ABOUT THIS TASK
From the entries that follow, reproduce exactly and only the lines from the line with "# Design review: a" to the line with "The target is", endpoints included.
----------------------------------------
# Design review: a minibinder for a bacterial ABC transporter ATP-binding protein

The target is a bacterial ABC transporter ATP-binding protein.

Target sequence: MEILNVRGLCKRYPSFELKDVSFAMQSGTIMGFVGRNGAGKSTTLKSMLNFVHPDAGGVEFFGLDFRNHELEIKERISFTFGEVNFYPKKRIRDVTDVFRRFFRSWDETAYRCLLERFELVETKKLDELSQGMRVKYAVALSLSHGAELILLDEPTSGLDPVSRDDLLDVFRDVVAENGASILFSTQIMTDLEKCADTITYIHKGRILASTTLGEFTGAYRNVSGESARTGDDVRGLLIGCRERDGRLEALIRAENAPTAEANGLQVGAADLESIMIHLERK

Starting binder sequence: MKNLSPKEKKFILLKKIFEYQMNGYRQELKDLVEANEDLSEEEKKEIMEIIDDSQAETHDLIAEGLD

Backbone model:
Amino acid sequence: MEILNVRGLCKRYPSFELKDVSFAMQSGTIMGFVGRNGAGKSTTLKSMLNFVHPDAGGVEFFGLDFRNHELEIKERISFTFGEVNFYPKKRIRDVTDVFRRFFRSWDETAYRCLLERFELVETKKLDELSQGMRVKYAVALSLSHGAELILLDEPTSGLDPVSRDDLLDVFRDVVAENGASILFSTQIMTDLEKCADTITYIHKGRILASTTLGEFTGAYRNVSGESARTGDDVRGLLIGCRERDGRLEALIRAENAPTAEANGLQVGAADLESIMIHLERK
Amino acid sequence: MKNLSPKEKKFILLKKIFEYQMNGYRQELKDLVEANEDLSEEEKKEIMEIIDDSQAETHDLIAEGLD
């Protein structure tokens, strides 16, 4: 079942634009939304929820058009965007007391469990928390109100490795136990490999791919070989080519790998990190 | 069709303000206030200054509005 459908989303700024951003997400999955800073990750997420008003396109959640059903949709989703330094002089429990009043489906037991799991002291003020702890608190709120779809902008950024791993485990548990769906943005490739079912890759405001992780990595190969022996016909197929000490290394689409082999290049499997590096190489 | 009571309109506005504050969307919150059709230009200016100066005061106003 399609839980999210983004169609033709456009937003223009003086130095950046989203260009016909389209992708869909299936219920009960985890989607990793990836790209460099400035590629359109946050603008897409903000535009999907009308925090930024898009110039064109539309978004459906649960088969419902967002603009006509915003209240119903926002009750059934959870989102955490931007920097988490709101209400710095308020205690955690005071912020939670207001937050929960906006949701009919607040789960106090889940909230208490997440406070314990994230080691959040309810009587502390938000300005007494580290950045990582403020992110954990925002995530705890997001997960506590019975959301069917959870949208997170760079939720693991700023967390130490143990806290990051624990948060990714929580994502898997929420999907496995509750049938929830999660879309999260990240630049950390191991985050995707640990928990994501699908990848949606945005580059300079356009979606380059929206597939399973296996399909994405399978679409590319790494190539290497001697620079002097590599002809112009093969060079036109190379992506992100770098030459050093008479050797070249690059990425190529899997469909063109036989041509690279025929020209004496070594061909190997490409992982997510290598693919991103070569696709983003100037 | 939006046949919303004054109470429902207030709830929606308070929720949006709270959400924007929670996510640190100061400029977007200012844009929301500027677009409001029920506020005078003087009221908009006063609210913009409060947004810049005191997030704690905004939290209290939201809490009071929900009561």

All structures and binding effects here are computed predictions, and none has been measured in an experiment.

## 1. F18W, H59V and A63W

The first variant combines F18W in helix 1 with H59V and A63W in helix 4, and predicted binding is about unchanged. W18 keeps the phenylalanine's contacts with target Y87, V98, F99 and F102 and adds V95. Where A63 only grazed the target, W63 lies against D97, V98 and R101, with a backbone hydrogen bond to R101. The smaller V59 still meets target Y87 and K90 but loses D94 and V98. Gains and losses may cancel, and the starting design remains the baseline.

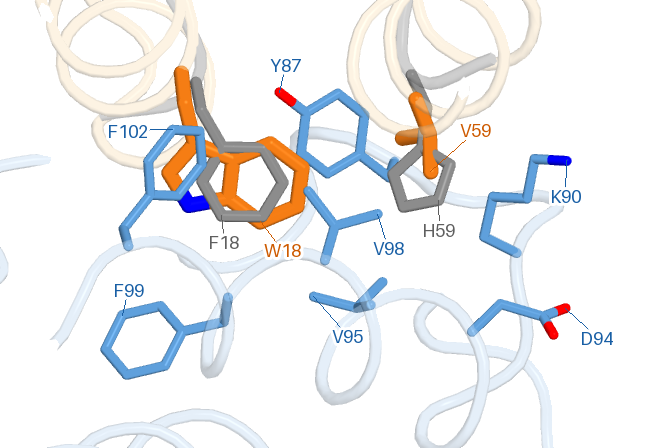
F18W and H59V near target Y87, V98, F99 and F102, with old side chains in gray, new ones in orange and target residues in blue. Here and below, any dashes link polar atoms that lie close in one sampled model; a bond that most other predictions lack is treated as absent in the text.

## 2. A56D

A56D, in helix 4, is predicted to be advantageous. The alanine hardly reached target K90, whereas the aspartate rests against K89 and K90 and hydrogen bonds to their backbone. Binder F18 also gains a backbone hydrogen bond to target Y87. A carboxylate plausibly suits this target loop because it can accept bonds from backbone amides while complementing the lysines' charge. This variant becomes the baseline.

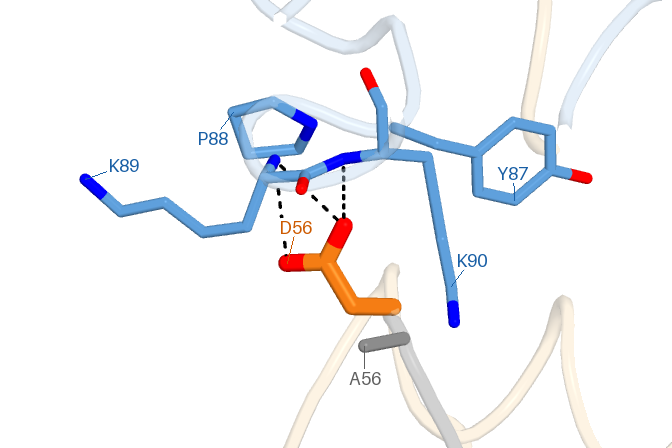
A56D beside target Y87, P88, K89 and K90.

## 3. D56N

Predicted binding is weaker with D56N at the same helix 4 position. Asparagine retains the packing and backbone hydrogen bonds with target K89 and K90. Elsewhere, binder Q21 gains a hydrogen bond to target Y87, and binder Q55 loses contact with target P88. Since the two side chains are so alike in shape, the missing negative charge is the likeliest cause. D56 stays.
----------------------------------------
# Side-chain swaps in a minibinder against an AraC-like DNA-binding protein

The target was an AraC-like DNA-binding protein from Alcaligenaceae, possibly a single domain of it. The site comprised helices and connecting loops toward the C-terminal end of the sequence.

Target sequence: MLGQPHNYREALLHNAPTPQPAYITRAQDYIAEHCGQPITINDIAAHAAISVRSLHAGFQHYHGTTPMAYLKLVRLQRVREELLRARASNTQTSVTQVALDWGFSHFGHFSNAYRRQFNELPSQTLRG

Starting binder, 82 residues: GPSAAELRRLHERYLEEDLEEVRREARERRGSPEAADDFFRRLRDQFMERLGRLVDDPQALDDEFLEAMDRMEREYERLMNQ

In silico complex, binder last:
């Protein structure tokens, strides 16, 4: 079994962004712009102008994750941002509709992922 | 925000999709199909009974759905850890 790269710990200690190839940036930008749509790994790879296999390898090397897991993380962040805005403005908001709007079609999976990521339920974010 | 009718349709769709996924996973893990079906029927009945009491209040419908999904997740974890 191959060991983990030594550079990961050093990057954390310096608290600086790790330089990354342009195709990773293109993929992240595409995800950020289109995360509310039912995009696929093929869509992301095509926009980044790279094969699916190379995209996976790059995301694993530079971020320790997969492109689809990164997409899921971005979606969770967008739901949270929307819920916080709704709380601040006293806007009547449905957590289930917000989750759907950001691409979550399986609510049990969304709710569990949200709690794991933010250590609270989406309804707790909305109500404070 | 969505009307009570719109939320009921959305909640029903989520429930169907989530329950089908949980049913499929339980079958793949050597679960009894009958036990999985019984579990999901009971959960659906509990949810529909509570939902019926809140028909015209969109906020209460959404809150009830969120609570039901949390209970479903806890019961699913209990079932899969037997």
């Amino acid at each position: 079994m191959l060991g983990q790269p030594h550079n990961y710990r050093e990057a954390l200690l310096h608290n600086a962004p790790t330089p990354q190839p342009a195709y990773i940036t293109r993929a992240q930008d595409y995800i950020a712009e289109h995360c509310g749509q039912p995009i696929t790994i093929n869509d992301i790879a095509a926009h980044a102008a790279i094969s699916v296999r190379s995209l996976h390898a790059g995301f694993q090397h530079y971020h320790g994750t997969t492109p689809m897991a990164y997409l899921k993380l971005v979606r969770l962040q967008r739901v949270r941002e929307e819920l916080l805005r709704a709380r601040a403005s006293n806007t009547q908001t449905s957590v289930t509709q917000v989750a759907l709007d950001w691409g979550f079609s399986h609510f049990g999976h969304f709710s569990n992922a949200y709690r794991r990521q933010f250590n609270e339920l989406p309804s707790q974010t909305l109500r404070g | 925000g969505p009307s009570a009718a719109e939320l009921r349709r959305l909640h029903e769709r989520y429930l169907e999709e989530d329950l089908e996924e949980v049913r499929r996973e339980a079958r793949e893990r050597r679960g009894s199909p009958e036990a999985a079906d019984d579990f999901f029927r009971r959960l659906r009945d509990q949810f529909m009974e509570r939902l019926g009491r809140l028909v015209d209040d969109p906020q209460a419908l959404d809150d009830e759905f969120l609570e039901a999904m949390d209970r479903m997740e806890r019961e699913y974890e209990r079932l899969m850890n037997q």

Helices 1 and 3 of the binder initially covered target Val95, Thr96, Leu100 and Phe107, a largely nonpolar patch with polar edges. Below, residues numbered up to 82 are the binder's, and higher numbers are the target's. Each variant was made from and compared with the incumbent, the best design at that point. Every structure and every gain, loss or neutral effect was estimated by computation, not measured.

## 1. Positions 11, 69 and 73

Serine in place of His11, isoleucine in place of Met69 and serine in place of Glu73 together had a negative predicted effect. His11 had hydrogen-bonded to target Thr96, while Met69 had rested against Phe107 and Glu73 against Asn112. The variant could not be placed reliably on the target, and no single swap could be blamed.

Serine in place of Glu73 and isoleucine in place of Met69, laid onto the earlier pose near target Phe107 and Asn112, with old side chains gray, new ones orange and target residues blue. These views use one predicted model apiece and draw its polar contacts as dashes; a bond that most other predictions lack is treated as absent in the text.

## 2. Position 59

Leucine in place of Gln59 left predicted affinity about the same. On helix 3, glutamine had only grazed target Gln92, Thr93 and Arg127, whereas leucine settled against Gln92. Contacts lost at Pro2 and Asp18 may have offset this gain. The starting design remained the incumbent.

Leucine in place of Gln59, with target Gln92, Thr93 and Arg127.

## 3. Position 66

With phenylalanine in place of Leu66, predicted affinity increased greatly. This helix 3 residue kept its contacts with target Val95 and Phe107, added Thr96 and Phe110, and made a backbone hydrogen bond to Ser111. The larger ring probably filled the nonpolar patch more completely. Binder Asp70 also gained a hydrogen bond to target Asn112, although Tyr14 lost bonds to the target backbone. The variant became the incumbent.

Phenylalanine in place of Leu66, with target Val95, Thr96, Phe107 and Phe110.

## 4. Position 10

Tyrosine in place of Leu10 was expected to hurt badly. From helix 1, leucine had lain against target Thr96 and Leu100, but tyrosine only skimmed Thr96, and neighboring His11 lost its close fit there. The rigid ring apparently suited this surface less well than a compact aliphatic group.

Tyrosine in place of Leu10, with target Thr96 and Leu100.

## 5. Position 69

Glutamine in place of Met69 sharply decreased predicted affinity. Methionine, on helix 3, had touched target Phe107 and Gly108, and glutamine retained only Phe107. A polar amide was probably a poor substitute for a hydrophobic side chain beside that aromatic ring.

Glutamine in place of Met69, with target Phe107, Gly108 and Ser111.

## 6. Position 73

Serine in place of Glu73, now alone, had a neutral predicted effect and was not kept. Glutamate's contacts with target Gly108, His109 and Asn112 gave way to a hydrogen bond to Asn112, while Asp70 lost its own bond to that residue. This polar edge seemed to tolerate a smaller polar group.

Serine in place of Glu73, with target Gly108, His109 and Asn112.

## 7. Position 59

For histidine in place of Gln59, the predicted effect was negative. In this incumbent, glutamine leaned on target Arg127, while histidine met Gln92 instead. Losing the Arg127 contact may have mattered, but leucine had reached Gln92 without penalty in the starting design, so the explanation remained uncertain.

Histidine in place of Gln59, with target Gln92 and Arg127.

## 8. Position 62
----------------------------------------
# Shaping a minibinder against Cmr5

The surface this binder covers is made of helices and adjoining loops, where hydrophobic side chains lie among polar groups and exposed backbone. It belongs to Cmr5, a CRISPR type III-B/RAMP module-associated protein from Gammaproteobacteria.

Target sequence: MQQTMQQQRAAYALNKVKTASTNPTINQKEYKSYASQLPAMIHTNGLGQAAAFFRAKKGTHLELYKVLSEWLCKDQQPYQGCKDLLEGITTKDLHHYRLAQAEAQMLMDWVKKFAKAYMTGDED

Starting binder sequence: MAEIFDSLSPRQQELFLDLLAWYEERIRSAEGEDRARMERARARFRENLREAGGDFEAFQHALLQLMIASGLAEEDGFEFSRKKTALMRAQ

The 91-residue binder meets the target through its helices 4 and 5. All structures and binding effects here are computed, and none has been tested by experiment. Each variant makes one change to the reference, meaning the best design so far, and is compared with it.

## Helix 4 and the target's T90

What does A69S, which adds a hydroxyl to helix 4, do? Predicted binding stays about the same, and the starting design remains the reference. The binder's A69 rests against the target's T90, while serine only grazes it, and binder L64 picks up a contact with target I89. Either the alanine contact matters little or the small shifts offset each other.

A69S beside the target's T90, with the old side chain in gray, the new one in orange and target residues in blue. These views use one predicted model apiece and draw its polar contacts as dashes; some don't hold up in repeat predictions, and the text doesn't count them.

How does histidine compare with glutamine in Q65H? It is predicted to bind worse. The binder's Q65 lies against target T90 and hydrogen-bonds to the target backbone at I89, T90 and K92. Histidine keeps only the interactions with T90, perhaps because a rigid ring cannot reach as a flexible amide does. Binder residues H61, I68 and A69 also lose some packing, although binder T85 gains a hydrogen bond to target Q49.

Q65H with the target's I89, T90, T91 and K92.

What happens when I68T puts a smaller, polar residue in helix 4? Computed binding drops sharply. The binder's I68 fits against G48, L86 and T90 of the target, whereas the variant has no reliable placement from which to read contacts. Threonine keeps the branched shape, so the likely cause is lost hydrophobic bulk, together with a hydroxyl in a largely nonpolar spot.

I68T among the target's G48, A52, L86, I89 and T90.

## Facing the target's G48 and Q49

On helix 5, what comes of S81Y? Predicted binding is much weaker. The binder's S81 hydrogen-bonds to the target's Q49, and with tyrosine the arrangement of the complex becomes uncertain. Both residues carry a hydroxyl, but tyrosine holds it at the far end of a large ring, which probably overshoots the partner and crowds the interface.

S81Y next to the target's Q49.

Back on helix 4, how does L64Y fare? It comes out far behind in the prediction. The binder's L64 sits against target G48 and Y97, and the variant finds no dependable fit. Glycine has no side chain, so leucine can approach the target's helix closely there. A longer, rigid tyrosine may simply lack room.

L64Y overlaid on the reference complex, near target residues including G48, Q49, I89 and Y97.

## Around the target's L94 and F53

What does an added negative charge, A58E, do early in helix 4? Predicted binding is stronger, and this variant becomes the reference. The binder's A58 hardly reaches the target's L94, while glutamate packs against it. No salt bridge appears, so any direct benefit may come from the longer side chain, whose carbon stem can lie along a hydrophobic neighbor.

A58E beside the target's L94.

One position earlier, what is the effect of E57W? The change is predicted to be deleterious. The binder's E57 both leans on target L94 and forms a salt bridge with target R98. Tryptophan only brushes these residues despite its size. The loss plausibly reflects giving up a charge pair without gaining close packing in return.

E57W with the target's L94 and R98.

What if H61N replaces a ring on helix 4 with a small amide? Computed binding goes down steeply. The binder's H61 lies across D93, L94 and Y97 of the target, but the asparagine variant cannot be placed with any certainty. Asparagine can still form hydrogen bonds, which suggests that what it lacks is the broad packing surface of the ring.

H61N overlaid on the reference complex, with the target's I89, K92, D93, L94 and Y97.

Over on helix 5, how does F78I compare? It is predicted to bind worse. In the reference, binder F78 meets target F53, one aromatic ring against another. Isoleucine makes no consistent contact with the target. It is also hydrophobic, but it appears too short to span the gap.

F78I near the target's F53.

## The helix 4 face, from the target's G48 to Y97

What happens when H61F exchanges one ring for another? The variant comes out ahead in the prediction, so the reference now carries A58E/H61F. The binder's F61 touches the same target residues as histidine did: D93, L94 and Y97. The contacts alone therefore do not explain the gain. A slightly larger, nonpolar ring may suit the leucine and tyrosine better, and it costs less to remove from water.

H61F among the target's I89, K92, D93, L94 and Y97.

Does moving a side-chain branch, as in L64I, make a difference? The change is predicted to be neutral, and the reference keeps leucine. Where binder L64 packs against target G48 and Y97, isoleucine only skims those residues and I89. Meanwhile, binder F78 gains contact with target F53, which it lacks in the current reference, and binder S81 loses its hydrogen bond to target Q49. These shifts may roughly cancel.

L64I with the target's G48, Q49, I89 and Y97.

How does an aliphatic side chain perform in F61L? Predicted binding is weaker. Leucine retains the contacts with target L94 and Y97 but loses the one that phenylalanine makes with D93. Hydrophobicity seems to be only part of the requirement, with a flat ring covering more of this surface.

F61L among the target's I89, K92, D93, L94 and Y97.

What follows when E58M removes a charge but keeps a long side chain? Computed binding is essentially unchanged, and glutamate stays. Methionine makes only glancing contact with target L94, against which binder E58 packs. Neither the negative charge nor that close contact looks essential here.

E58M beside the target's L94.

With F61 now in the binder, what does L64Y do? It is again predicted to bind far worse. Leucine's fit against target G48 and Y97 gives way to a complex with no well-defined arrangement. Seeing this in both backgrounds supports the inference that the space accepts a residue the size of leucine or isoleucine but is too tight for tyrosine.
----------------------------------------
FINISHED TASK
# Design review: a minibinder for a bacterial ABC transporter ATP-binding protein

The target is a bacterial ABC transporter ATP-binding protein.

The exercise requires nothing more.